Through our BLUETEC Fund — which empowers Duke to invest in technology that addresses pressing clinical and operational challenges — we partnered with Abridge, a company that offers ambient AI to generate clinical notes from physician-patient conversations. The pilot was small and carefully measured. The results were clear: providers overwhelmingly preferred the AI scribe, and we saw meaningful reductions in documentation time and provider burnout.
Today, more than 2,000 Duke Health providers are using this technology across the enterprise — not because it’s interesting, but because it works.
3. Innovation from the inside out
Some of our boldest ideas come from within. Through the Duke Institute for Health Innovation (DIHI), we invite front-line clinicians and staff to propose technology solutions that solve real problems. In 2024, we focused on AI that could improve operational efficiency, and the response was remarkable.
One notable project leveraged AI to streamline the prior authorization process by ensuring accurate clinical documentation for medication and procedure eligibility. Another project employed AI to enhance physician handoffs in the cardiothoracic ICU by creating concise summaries that facilitate effective patient transitions and reduce clinician workload during shift changes.
These early wins inspired Scout, a powerful agentic AI tool, also developed by DIHI, that searches EHR data to extract, organize and present key patient details in a clear format, aiming to decrease the time clinicians spend on documentation and enhance care quality. Scout not only supports clinical care workflows, it also supports our academic research mission as well.
And innovation doesn’t stop with clinicians. Every year, our Nursing Innovation Summit invites bedside nurses to pitch new ideas. One recent concept — using blue light in clave connectors to prevent bloodstream infections — was developed in collaboration with Duke engineers and is now advancing toward product viability.
That’s the power of listening to people closest to the problem and giving them the tools to lead the solution.
4. Smart partnerships, shared values
Not every solution is homegrown. At times, our greatest leaps forward come through strategic partnerships, and we treat those collaborations as seriously as we treat patient care.
We have an incredible partnership with Microsoft. Together, we’re scaling secure, ethical and transparent generative AI tools across our workforce. These tools are improving productivity and resilience. Importantly, they’re built with safety at the core.
For example, our strategic alliance with nference aims to unlock the research potential of clinical data without ever compromising patient privacy. Their platform helped us turn decades of unstructured clinical records, radiology images and digitized pathology slides into structured, meaningful insights — accelerating discovery while maintaining full control over every data point.
We don’t license tools and hope they fit. We align with partners who share our commitment to integrity, safety and long-term value.
5. Innovation that serves a mission
At Duke Health, we are innovating to serve: to deliver better outcomes, reduce inefficiencies, bring joy back to care delivery and create a more resilient health system.
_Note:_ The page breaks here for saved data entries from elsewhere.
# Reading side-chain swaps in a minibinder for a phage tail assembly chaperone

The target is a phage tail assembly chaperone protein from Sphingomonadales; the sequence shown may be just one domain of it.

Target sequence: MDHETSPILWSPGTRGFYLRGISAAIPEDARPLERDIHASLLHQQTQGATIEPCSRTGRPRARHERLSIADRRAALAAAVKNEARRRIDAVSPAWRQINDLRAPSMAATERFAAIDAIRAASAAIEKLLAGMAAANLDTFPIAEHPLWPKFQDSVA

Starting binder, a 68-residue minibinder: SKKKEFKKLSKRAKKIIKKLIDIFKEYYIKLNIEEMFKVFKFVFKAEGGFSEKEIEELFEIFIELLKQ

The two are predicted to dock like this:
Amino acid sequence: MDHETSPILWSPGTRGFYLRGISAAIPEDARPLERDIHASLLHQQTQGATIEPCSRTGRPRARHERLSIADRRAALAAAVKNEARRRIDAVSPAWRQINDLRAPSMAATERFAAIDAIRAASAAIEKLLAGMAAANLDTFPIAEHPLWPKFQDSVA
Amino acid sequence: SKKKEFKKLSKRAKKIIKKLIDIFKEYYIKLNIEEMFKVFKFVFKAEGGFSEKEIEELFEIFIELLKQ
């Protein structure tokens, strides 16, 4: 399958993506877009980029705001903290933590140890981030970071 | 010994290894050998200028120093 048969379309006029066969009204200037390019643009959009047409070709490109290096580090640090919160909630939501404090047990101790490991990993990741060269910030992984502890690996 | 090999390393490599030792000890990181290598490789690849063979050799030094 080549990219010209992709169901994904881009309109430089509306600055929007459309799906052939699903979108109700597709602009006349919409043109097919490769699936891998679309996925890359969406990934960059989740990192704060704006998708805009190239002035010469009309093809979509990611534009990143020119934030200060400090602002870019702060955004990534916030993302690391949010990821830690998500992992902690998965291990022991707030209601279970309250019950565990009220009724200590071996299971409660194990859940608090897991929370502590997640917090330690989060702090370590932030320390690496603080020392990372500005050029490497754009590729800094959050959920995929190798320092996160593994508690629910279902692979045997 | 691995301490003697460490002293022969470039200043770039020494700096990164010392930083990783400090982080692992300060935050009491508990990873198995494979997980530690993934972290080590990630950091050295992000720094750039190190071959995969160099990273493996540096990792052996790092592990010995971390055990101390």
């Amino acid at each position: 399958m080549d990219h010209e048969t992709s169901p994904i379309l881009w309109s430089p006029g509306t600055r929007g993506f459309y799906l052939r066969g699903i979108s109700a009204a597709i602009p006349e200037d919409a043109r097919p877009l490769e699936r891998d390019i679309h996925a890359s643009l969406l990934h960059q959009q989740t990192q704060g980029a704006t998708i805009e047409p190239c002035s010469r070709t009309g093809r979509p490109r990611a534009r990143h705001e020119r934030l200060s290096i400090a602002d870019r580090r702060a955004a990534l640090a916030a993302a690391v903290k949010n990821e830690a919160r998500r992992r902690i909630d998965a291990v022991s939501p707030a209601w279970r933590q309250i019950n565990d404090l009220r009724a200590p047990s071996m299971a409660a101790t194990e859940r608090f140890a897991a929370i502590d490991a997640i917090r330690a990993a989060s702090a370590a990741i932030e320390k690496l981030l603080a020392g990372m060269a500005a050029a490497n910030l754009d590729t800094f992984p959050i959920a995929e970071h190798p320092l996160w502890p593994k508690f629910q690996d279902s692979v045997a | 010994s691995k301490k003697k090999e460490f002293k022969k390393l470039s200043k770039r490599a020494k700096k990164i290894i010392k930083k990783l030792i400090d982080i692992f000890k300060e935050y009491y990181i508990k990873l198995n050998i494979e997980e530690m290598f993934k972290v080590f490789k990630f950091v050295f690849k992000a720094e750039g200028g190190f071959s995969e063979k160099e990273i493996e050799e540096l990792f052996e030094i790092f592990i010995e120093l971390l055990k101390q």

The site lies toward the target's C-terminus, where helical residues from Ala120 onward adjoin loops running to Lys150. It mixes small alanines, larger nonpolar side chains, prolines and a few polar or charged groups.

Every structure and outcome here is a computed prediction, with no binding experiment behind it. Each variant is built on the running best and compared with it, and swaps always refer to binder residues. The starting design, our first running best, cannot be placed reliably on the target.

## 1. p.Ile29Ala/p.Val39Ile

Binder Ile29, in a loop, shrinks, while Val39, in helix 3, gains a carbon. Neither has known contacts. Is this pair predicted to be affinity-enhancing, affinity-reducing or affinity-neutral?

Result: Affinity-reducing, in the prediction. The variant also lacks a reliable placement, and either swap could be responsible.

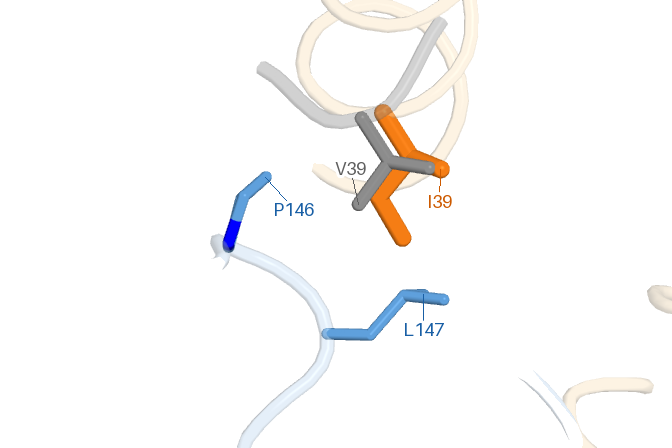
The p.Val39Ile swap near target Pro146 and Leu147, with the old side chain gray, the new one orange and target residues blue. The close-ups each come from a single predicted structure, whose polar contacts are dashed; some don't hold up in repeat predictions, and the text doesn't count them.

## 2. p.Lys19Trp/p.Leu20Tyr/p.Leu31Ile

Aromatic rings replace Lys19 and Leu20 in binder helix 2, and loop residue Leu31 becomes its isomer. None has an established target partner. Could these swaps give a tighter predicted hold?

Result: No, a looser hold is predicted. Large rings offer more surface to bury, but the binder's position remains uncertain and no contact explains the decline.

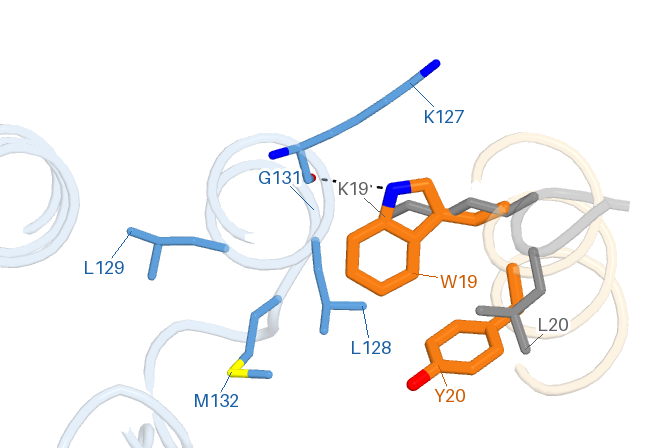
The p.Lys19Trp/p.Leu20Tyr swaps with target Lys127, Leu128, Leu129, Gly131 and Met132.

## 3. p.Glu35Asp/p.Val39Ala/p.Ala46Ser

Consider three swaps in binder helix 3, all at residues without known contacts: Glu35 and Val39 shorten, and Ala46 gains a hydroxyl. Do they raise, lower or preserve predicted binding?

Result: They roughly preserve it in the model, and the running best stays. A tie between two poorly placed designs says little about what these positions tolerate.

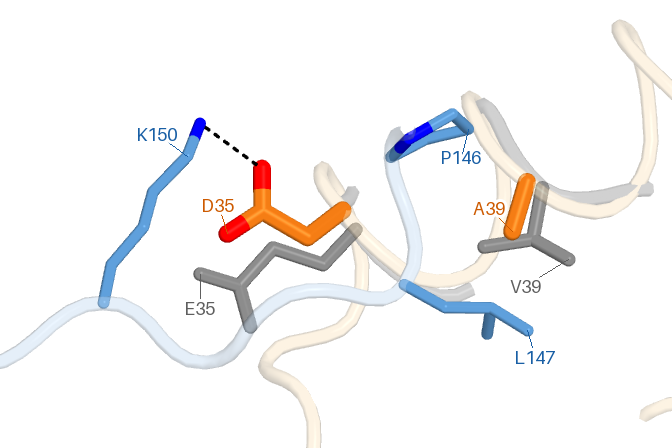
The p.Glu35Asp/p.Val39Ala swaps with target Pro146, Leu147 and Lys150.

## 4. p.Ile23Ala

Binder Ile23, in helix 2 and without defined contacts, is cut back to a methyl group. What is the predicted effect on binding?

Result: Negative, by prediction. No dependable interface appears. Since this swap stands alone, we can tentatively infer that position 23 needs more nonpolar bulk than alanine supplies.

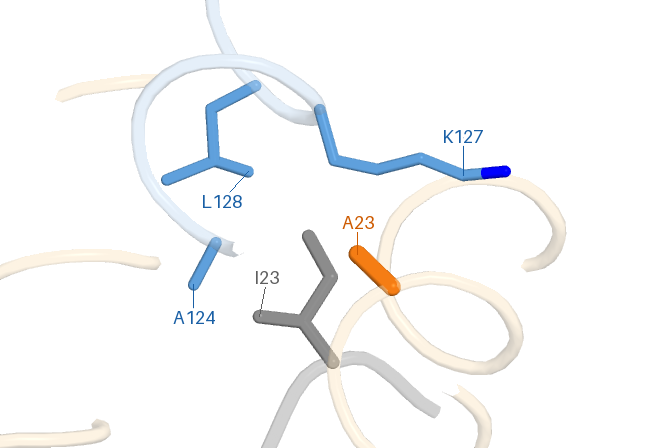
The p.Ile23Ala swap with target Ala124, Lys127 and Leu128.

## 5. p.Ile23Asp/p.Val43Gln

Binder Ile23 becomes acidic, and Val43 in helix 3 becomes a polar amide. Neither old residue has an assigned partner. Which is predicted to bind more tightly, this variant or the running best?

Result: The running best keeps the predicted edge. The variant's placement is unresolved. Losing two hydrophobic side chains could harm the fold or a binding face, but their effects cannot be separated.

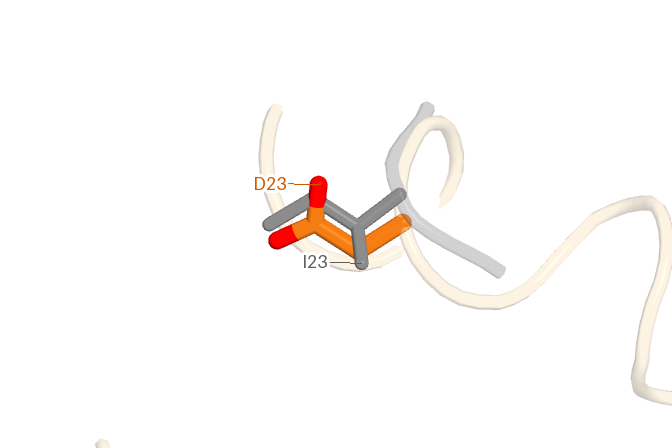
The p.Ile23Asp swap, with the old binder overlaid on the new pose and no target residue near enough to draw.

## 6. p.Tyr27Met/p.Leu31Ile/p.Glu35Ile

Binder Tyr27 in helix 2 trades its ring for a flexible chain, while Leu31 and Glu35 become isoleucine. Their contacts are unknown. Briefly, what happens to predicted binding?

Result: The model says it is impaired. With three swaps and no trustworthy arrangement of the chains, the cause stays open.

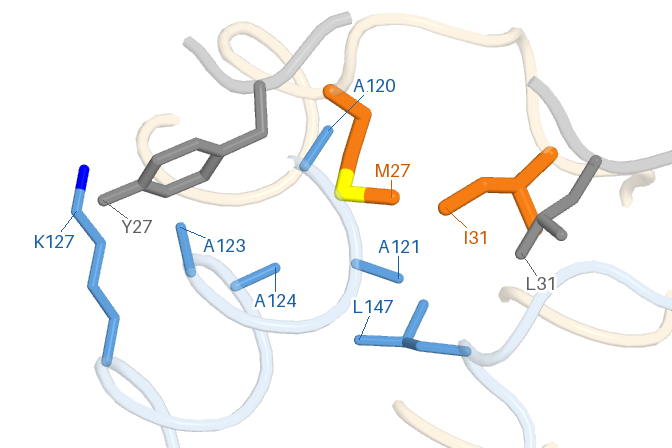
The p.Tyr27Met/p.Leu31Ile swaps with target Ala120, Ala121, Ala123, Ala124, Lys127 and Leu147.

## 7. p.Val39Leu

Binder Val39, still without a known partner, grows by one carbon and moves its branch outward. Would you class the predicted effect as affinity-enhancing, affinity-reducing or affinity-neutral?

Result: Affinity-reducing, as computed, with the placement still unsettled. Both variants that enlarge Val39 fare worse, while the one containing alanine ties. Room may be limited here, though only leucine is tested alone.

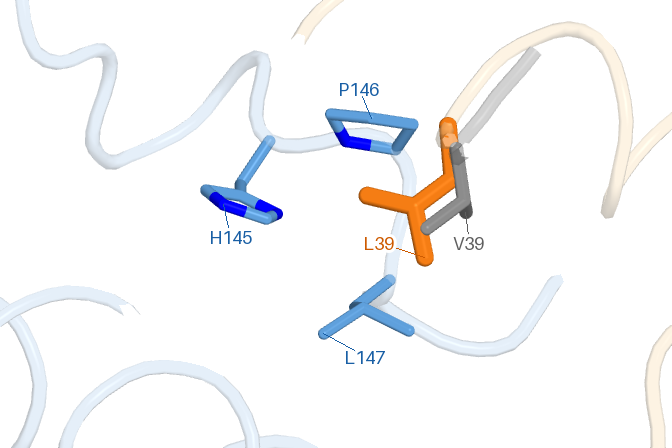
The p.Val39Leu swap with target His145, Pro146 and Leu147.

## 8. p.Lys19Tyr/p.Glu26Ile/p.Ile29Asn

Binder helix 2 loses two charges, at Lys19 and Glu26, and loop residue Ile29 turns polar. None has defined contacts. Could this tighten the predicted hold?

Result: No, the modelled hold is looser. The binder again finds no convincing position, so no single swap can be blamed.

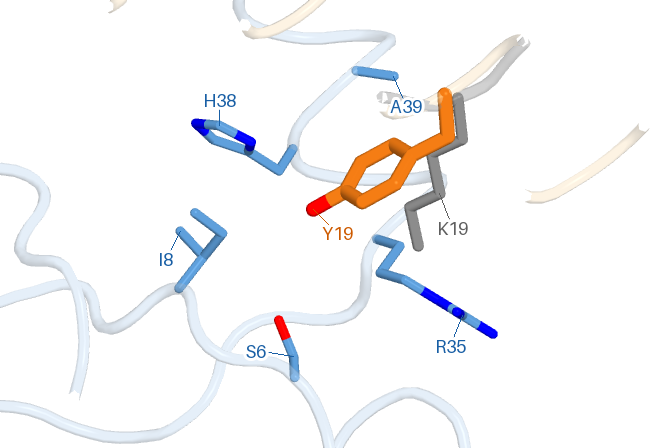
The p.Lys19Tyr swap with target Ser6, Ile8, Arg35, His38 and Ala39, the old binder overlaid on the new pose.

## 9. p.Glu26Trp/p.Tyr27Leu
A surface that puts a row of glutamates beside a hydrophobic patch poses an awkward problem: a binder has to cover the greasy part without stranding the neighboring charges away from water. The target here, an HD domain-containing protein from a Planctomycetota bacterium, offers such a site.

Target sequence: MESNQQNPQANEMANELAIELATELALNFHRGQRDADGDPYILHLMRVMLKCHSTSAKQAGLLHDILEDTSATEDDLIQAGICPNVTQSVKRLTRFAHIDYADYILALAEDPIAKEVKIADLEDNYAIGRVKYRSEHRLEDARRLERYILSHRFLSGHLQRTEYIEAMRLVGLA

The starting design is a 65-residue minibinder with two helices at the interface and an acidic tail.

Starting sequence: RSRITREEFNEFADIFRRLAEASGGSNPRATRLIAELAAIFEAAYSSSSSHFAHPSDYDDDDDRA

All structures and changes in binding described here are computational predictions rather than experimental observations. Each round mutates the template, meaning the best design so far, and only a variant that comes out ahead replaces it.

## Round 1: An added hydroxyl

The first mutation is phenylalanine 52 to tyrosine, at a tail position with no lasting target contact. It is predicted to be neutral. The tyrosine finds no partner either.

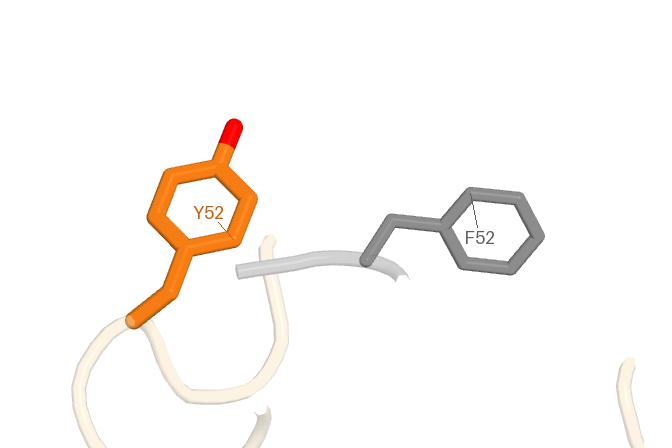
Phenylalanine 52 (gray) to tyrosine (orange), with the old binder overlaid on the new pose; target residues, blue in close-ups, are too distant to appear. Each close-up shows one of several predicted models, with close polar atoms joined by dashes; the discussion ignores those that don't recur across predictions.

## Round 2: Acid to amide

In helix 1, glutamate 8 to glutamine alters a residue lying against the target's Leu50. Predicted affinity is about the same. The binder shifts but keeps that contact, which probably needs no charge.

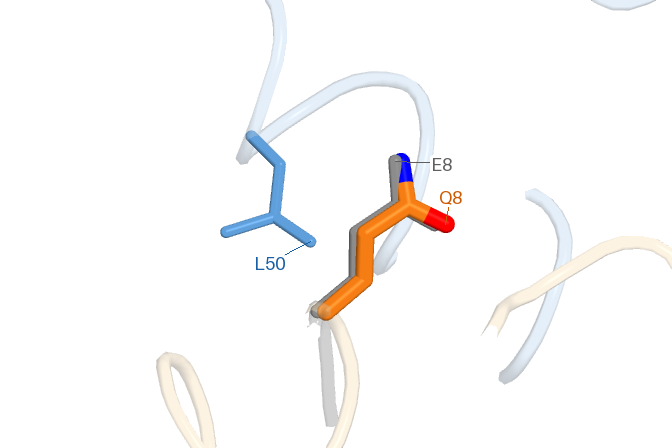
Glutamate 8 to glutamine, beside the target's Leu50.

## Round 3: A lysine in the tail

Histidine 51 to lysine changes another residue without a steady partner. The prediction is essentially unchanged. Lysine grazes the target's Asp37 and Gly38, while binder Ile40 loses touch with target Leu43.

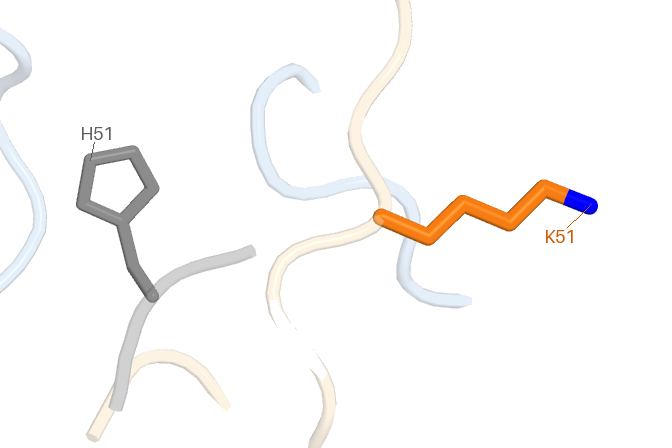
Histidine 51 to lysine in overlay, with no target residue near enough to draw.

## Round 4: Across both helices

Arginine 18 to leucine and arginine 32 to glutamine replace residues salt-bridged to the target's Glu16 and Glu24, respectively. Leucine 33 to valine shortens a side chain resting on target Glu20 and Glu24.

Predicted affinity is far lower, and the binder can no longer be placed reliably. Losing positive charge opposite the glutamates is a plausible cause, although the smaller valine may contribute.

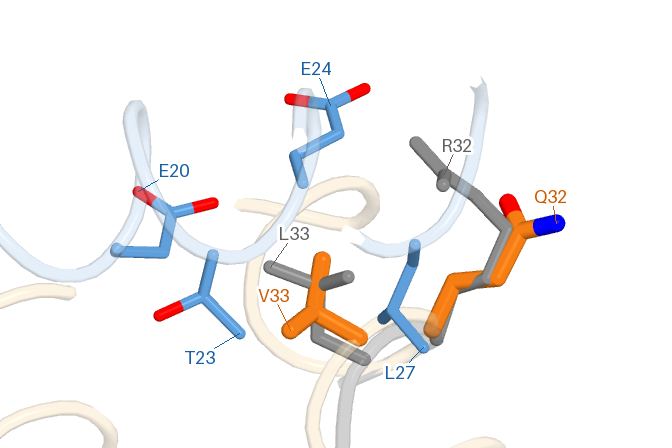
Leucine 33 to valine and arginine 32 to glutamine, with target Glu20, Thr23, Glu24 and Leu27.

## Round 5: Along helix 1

Our approach is deliberate and evidence-based, but it’s also deeply human.
We start with empathy. We lead with insight. And we measure success not in headlines, but in impact.
Technology is not a strategy. It’s a strategy-enabling tool — one that only works when applied with care, clarity and purpose.
That’s how we’ll meet this moment. And that’s how we’ll shape what comes next.
Craig T. Albanese, MD, MBA, is CEO of Duke University Health System — North Carolina’s fourth-largest employer and one of the nation’s top academic medical centers. A respected surgeon scientist and clinical investigator, Dr. Albanese is responsible as CEO for strategic and operational oversight of DUHS and its senior leadership. He joined DUHS as executive vice president and chief operating officer in January 2022 and was named chief executive officer in February 2023.